*** Records provided

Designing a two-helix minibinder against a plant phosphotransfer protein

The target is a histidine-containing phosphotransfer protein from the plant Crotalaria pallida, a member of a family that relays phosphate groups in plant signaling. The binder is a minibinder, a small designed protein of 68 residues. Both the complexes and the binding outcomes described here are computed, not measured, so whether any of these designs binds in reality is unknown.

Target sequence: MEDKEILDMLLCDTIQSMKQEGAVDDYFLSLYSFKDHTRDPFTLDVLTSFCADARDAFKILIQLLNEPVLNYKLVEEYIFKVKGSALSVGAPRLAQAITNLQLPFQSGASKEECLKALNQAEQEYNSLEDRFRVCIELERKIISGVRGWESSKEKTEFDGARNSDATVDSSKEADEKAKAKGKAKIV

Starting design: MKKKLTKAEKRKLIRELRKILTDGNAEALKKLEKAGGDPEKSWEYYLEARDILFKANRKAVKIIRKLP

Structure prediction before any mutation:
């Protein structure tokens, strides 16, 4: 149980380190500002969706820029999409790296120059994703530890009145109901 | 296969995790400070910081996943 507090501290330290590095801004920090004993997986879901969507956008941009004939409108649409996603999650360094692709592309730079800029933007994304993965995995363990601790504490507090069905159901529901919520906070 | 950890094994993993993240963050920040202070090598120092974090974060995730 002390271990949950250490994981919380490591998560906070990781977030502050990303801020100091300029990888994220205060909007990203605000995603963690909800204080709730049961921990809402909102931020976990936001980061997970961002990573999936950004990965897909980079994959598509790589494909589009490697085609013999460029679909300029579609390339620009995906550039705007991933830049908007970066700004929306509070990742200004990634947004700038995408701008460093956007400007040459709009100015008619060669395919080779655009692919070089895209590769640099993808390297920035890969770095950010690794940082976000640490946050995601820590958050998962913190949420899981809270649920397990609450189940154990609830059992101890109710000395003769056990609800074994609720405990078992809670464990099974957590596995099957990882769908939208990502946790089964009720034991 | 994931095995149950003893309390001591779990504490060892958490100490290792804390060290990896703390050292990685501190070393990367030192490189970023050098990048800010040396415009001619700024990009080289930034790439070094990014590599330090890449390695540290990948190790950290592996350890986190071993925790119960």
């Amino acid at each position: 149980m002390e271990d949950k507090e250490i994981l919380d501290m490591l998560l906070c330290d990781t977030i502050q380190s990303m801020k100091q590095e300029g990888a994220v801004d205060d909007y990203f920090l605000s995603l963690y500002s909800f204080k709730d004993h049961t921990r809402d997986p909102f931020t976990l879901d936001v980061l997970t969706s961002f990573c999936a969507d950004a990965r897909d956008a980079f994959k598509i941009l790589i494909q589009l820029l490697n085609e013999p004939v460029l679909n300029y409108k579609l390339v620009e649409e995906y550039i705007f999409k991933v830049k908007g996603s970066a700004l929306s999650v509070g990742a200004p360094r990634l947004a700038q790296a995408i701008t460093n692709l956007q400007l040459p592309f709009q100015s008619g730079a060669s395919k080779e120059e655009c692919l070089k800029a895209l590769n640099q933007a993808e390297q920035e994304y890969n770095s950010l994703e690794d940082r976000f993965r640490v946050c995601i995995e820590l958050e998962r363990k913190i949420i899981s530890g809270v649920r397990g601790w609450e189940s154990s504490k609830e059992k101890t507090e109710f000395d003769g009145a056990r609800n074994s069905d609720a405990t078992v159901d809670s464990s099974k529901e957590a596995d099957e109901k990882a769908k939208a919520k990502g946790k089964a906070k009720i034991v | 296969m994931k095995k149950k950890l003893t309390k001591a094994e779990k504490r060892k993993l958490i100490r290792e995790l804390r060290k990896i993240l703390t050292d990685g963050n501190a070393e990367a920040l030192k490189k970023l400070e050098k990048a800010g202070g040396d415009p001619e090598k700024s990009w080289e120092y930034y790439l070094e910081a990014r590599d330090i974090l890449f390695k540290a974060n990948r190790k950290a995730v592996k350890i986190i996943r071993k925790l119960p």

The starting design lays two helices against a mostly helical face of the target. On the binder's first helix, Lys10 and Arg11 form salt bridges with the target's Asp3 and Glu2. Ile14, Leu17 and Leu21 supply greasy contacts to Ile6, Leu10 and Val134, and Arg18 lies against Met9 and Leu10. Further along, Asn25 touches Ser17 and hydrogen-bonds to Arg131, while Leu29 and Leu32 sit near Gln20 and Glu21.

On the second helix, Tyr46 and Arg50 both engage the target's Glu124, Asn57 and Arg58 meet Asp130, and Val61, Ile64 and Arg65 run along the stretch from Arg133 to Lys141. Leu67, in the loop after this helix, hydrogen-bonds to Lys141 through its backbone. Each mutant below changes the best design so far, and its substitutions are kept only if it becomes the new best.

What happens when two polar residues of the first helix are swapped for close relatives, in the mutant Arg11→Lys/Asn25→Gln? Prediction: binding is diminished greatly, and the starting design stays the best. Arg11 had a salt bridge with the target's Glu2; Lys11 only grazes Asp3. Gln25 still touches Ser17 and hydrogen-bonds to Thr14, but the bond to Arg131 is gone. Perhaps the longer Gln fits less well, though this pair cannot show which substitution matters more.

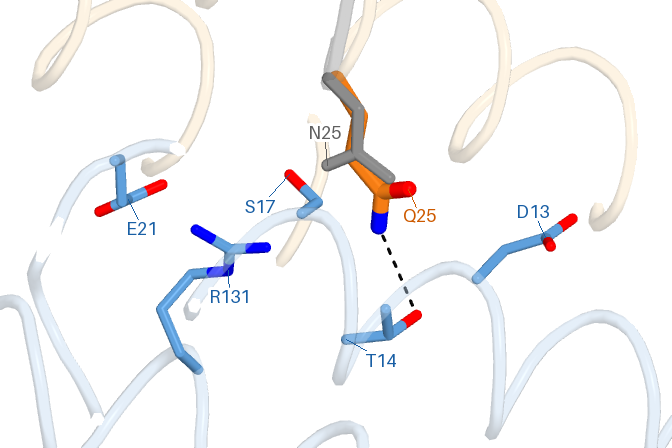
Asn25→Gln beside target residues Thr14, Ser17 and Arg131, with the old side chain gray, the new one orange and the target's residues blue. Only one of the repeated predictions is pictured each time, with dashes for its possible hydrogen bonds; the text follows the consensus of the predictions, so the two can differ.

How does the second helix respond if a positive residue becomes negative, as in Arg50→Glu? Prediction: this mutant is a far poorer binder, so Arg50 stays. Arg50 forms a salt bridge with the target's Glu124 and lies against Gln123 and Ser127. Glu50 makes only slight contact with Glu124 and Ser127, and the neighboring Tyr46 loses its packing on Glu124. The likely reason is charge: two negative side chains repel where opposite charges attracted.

******
*** Records provided

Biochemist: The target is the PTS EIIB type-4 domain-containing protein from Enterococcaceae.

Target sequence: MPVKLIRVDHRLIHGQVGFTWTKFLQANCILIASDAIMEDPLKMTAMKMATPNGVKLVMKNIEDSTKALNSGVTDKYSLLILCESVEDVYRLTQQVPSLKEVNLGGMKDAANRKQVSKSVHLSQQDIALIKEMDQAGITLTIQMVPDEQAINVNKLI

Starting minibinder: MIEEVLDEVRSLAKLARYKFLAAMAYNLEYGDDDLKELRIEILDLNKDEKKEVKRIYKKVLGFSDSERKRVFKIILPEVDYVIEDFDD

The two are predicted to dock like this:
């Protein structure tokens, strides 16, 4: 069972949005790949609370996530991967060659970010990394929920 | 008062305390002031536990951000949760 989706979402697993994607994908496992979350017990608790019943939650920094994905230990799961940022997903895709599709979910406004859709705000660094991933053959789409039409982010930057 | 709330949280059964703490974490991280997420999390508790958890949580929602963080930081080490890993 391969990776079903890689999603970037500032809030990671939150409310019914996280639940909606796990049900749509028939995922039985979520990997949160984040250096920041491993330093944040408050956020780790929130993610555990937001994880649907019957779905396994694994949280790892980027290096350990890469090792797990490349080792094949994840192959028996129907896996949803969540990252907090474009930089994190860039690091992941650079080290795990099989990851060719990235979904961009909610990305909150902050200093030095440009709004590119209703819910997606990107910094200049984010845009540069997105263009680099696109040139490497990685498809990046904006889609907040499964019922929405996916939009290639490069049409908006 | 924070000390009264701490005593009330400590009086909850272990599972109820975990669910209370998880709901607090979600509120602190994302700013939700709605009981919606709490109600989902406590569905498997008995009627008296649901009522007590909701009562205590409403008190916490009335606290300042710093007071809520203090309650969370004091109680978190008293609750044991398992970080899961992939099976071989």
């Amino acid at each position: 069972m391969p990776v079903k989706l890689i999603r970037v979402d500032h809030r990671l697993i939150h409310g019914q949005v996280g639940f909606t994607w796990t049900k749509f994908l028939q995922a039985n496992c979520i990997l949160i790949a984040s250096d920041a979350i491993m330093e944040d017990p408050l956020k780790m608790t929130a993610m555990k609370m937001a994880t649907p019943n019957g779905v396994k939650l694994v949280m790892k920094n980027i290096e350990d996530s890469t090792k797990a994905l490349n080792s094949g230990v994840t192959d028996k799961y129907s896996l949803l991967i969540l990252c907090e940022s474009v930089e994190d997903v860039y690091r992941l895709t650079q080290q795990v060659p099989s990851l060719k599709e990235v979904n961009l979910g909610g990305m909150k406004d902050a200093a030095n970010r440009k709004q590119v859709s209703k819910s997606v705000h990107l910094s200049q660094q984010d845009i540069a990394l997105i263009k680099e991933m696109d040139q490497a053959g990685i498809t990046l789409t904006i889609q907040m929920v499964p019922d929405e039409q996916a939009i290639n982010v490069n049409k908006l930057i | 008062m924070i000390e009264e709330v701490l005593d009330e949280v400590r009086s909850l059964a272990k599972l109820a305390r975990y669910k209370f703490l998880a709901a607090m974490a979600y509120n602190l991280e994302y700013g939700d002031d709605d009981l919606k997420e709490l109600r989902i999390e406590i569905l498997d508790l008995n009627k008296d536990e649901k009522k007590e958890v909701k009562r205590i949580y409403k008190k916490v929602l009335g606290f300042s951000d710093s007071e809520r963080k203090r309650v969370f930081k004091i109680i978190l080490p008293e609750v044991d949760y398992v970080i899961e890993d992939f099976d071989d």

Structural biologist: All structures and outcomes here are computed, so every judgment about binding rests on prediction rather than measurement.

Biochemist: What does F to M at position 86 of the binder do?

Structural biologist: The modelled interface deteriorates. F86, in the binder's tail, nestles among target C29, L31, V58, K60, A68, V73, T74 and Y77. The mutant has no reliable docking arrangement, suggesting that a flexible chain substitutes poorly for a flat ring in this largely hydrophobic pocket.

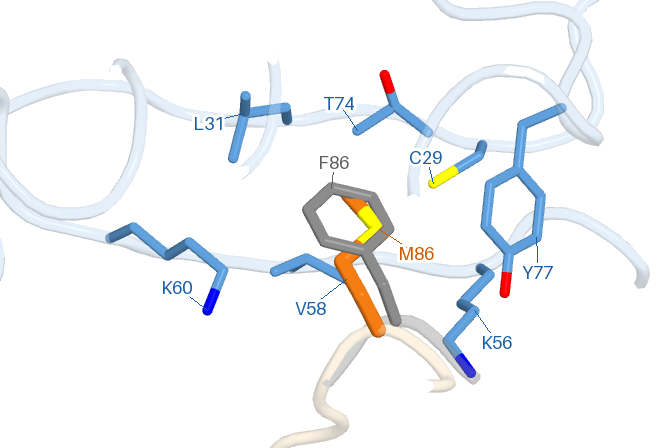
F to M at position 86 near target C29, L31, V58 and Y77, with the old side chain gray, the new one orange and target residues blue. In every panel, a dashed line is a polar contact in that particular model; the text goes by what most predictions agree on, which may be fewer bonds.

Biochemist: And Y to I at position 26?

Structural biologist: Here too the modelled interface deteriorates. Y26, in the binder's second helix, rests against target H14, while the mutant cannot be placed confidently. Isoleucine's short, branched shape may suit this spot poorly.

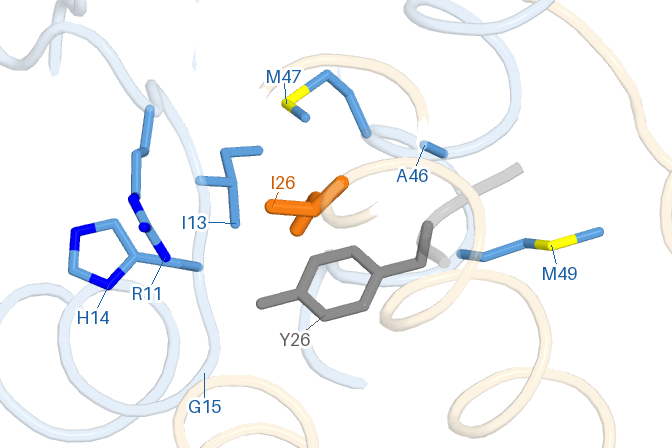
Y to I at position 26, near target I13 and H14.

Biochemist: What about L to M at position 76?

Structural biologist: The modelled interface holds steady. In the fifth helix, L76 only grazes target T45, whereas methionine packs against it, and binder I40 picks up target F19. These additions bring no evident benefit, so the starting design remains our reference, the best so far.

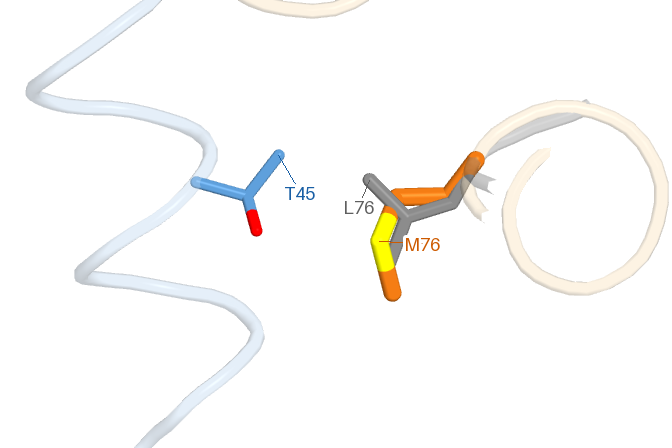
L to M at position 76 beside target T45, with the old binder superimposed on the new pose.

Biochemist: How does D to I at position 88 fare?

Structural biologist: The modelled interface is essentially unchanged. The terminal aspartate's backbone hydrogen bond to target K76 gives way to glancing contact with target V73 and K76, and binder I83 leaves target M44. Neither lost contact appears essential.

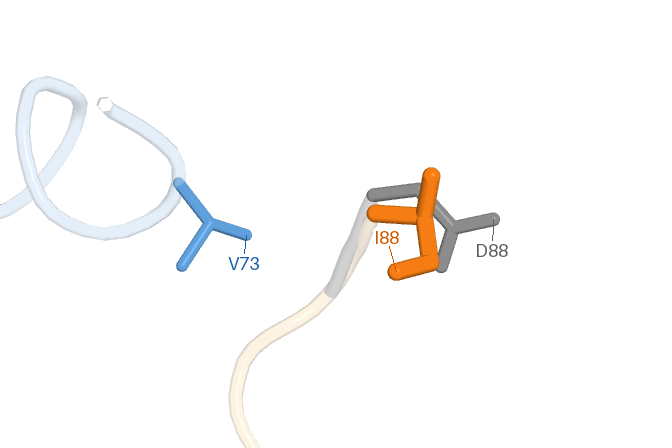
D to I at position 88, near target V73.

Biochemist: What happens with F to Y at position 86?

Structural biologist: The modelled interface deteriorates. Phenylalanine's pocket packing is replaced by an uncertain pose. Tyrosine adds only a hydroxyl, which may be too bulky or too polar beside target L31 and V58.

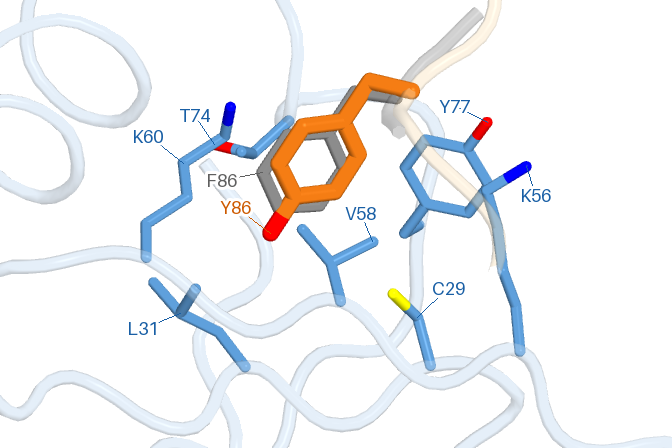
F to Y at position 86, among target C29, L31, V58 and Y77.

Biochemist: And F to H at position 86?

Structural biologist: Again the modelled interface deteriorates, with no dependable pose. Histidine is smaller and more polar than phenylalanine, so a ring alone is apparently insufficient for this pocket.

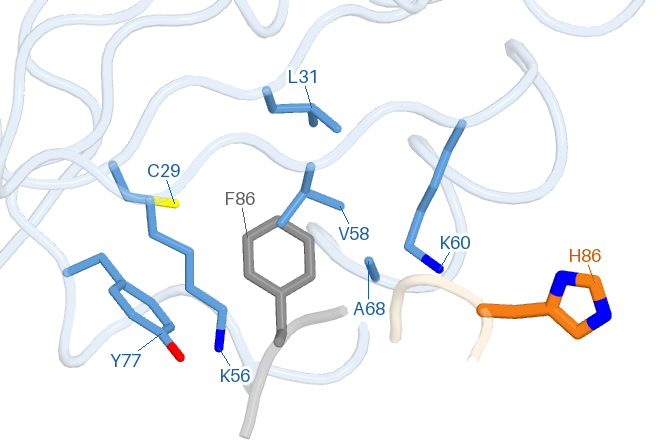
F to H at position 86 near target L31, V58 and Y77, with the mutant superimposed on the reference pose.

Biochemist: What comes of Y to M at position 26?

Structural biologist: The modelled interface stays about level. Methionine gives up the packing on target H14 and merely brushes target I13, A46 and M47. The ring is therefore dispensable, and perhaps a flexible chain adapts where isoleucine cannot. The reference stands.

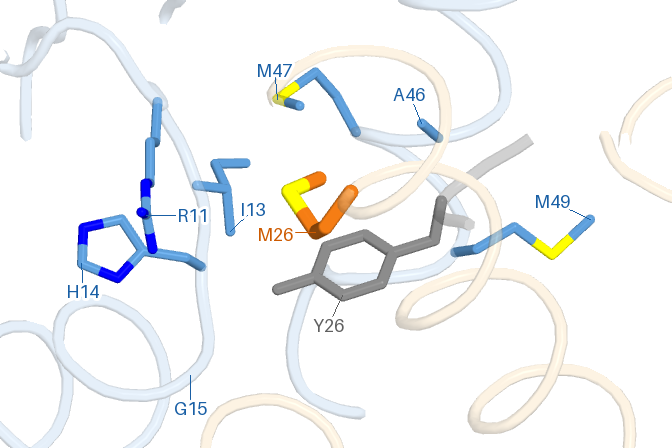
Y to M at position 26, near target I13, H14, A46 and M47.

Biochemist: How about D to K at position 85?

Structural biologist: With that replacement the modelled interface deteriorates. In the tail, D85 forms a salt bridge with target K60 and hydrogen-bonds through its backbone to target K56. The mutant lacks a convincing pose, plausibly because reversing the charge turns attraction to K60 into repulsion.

******

Exercise instructions:
Find every line in the records that uses the string "sequence", then copy it.

Solution to this task:
Target sequence: MEDKEILDMLLCDTIQSMKQEGAVDDYFLSLYSFKDHTRDPFTLDVLTSFCADARDAFKILIQLLNEPVLNYKLVEEYIFKVKGSALSVGAPRLAQAITNLQLPFQSGASKEECLKALNQAEQEYNSLEDRFRVCIELERKIISGVRGWESSKEKTEFDGARNSDATVDSSKEADEKAKAKGKAKIV
Target sequence: MPVKLIRVDHRLIHGQVGFTWTKFLQANCILIASDAIMEDPLKMTAMKMATPNGVKLVMKNIEDSTKALNSGVTDKYSLLILCESVEDVYRLTQQVPSLKEVNLGGMKDAANRKQVSKSVHLSQQDIALIKEMDQAGITLTIQMVPDEQAINVNKLI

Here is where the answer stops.